::: Working data

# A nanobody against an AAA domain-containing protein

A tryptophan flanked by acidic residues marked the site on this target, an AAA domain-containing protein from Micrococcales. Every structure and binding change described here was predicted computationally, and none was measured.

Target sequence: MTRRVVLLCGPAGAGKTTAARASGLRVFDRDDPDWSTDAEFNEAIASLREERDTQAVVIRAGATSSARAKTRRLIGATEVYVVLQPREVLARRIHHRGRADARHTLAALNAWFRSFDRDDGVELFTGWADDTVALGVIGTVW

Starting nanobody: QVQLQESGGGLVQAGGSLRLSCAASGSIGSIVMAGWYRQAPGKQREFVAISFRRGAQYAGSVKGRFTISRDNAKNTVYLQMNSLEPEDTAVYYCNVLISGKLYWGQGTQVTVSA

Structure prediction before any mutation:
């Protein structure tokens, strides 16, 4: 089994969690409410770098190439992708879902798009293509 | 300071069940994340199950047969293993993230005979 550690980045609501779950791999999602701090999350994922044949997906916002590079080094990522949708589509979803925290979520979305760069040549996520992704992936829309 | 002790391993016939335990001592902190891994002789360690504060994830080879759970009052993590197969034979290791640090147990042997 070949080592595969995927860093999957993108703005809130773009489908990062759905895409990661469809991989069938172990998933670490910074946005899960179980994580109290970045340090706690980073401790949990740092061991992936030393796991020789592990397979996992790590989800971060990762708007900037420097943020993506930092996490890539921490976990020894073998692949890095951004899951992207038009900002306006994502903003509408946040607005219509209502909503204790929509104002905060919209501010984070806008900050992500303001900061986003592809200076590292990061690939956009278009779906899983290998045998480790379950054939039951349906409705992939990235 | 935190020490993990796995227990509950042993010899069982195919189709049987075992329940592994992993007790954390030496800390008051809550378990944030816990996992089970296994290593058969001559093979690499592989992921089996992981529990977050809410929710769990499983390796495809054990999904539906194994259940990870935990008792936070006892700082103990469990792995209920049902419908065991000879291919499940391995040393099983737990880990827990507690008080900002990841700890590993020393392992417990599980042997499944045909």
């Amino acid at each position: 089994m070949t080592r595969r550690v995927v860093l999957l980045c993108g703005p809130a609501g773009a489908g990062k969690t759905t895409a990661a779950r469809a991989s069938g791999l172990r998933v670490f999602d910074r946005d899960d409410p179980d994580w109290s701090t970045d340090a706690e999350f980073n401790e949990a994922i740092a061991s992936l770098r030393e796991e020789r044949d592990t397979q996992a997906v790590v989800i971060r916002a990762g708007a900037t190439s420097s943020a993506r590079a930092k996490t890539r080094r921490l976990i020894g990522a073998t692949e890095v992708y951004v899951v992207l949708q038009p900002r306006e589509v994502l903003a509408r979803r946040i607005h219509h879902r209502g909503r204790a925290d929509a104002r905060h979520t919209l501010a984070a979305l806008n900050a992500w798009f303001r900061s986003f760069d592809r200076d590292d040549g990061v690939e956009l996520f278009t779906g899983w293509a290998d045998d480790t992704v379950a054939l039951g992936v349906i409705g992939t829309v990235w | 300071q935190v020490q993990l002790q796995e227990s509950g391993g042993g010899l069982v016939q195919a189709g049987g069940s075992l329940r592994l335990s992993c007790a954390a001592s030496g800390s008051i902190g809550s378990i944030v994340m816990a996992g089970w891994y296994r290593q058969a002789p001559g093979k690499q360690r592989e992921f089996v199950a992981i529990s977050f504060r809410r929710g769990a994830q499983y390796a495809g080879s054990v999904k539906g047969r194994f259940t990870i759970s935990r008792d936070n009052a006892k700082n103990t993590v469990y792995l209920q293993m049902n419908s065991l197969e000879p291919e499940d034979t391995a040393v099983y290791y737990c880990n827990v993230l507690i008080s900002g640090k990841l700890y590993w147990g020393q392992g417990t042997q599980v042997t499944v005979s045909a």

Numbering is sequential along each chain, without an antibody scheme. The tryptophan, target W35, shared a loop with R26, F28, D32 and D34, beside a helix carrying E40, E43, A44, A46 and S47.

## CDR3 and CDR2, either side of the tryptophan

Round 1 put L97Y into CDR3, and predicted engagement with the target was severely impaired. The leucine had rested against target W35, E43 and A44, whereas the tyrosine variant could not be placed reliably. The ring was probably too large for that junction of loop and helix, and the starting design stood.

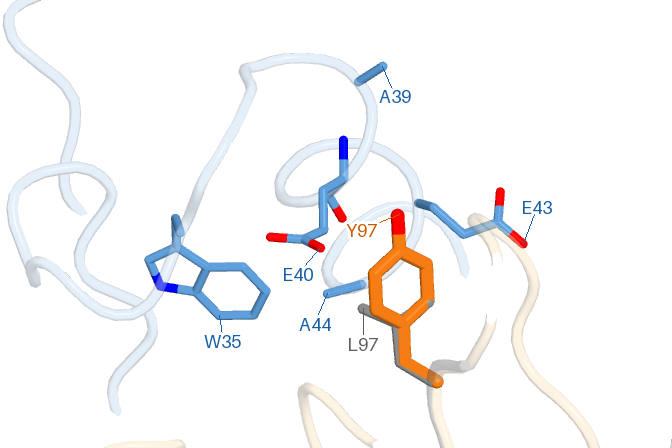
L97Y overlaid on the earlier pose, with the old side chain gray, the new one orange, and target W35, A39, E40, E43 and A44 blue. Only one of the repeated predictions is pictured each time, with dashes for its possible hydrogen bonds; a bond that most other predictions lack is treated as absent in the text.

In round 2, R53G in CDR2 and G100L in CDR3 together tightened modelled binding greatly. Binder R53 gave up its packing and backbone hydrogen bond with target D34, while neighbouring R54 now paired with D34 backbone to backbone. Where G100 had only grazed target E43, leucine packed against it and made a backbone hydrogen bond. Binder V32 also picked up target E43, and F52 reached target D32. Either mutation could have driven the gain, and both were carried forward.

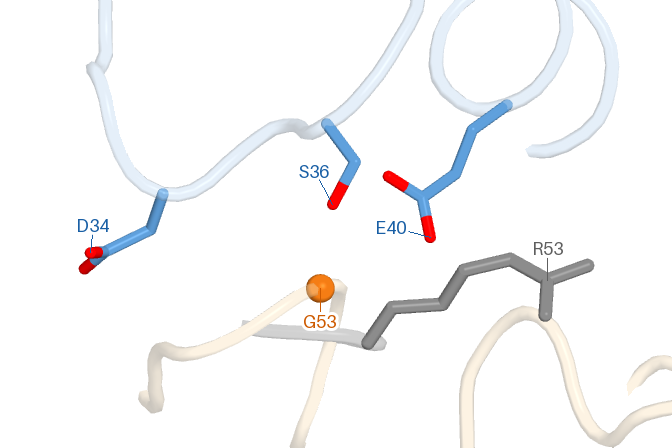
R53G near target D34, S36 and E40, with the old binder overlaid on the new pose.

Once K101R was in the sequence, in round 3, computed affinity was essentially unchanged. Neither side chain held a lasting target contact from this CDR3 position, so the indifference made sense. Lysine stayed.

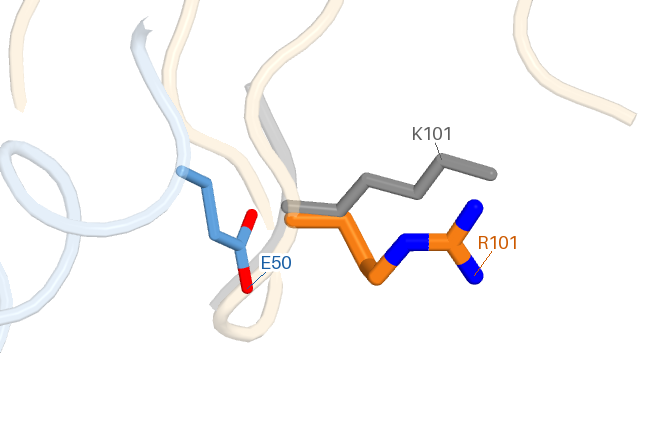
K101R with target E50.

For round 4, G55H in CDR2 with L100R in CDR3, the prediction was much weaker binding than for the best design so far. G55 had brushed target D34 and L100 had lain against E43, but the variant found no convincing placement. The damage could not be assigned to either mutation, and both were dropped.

::::::

- What to do: All the data above is to be transcribed exactly, with no pictures included.

- Solution to the exercise:
# A nanobody against an AAA domain-containing protein

A tryptophan flanked by acidic residues marked the site on this target, an AAA domain-containing protein from Micrococcales. Every structure and binding change described here was predicted computationally, and none was measured.

Target sequence: MTRRVVLLCGPAGAGKTTAARASGLRVFDRDDPDWSTDAEFNEAIASLREERDTQAVVIRAGATSSARAKTRRLIGATEVYVVLQPREVLARRIHHRGRADARHTLAALNAWFRSFDRDDGVELFTGWADDTVALGVIGTVW

Starting nanobody: QVQLQESGGGLVQAGGSLRLSCAASGSIGSIVMAGWYRQAPGKQREFVAISFRRGAQYAGSVKGRFTISRDNAKNTVYLQMNSLEPEDTAVYYCNVLISGKLYWGQGTQVTVSA

Structure prediction before any mutation:
């Protein structure tokens, strides 16, 4: 089994969690409410770098190439992708879902798009293509 | 300071069940994340199950047969293993993230005979 550690980045609501779950791999999602701090999350994922044949997906916002590079080094990522949708589509979803925290979520979305760069040549996520992704992936829309 | 002790391993016939335990001592902190891994002789360690504060994830080879759970009052993590197969034979290791640090147990042997 070949080592595969995927860093999957993108703005809130773009489908990062759905895409990661469809991989069938172990998933670490910074946005899960179980994580109290970045340090706690980073401790949990740092061991992936030393796991020789592990397979996992790590989800971060990762708007900037420097943020993506930092996490890539921490976990020894073998692949890095951004899951992207038009900002306006994502903003509408946040607005219509209502909503204790929509104002905060919209501010984070806008900050992500303001900061986003592809200076590292990061690939956009278009779906899983290998045998480790379950054939039951349906409705992939990235 | 935190020490993990796995227990509950042993010899069982195919189709049987075992329940592994992993007790954390030496800390008051809550378990944030816990996992089970296994290593058969001559093979690499592989992921089996992981529990977050809410929710769990499983390796495809054990999904539906194994259940990870935990008792936070006892700082103990469990792995209920049902419908065991000879291919499940391995040393099983737990880990827990507690008080900002990841700890590993020393392992417990599980042997499944045909």
């Amino acid at each position: 089994m070949t080592r595969r550690v995927v860093l999957l980045c993108g703005p809130a609501g773009a489908g990062k969690t759905t895409a990661a779950r469809a991989s069938g791999l172990r998933v670490f999602d910074r946005d899960d409410p179980d994580w109290s701090t970045d340090a706690e999350f980073n401790e949990a994922i740092a061991s992936l770098r030393e796991e020789r044949d592990t397979q996992a997906v790590v989800i971060r916002a990762g708007a900037t190439s420097s943020a993506r590079a930092k996490t890539r080094r921490l976990i020894g990522a073998t692949e890095v992708y951004v899951v992207l949708q038009p900002r306006e589509v994502l903003a509408r979803r946040i607005h219509h879902r209502g909503r204790a925290d929509a104002r905060h979520t919209l501010a984070a979305l806008n900050a992500w798009f303001r900061s986003f760069d592809r200076d590292d040549g990061v690939e956009l996520f278009t779906g899983w293509a290998d045998d480790t992704v379950a054939l039951g992936v349906i409705g992939t829309v990235w | 300071q935190v020490q993990l002790q796995e227990s509950g391993g042993g010899l069982v016939q195919a189709g049987g069940s075992l329940r592994l335990s992993c007790a954390a001592s030496g800390s008051i902190g809550s378990i944030v994340m816990a996992g089970w891994y296994r290593q058969a002789p001559g093979k690499q360690r592989e992921f089996v199950a992981i529990s977050f504060r809410r929710g769990a994830q499983y390796a495809g080879s054990v999904k539906g047969r194994f259940t990870i759970s935990r008792d936070n009052a006892k700082n103990t993590v469990y792995l209920q293993m049902n419908s065991l197969e000879p291919e499940d034979t391995a040393v099983y290791y737990c880990n827990v993230l507690i008080s900002g640090k990841l700890y590993w147990g020393q392992g417990t042997q599980v042997t499944v005979s045909a």

Numbering is sequential along each chain, without an antibody scheme. The tryptophan, target W35, shared a loop with R26, F28, D32 and D34, beside a helix carrying E40, E43, A44, A46 and S47.

## CDR3 and CDR2, either side of the tryptophan

Round 1 put L97Y into CDR3, and predicted engagement with the target was severely impaired. The leucine had rested against target W35, E43 and A44, whereas the tyrosine variant could not be placed reliably. The ring was probably too large for that junction of loop and helix, and the starting design stood.

L97Y overlaid on the earlier pose, with the old side chain gray, the new one orange, and target W35, A39, E40, E43 and A44 blue. Only one of the repeated predictions is pictured each time, with dashes for its possible hydrogen bonds; a bond that most other predictions lack is treated as absent in the text.

In round 2, R53G in CDR2 and G100L in CDR3 together tightened modelled binding greatly. Binder R53 gave up its packing and backbone hydrogen bond with target D34, while neighbouring R54 now paired with D34 backbone to backbone. Where G100 had only grazed target E43, leucine packed against it and made a backbone hydrogen bond. Binder V32 also picked up target E43, and F52 reached target D32. Either mutation could have driven the gain, and both were carried forward.

R53G near target D34, S36 and E40, with the old binder overlaid on the new pose.

Once K101R was in the sequence, in round 3, computed affinity was essentially unchanged. Neither side chain held a lasting target contact from this CDR3 position, so the indifference made sense. Lysine stayed.

K101R with target E50.

For round 4, G55H in CDR2 with L100R in CDR3, the prediction was much weaker binding than for the best design so far. G55 had brushed target D34 and L100 had lain against E43, but the variant found no convincing placement. The damage could not be assigned to either mutation, and both were dropped.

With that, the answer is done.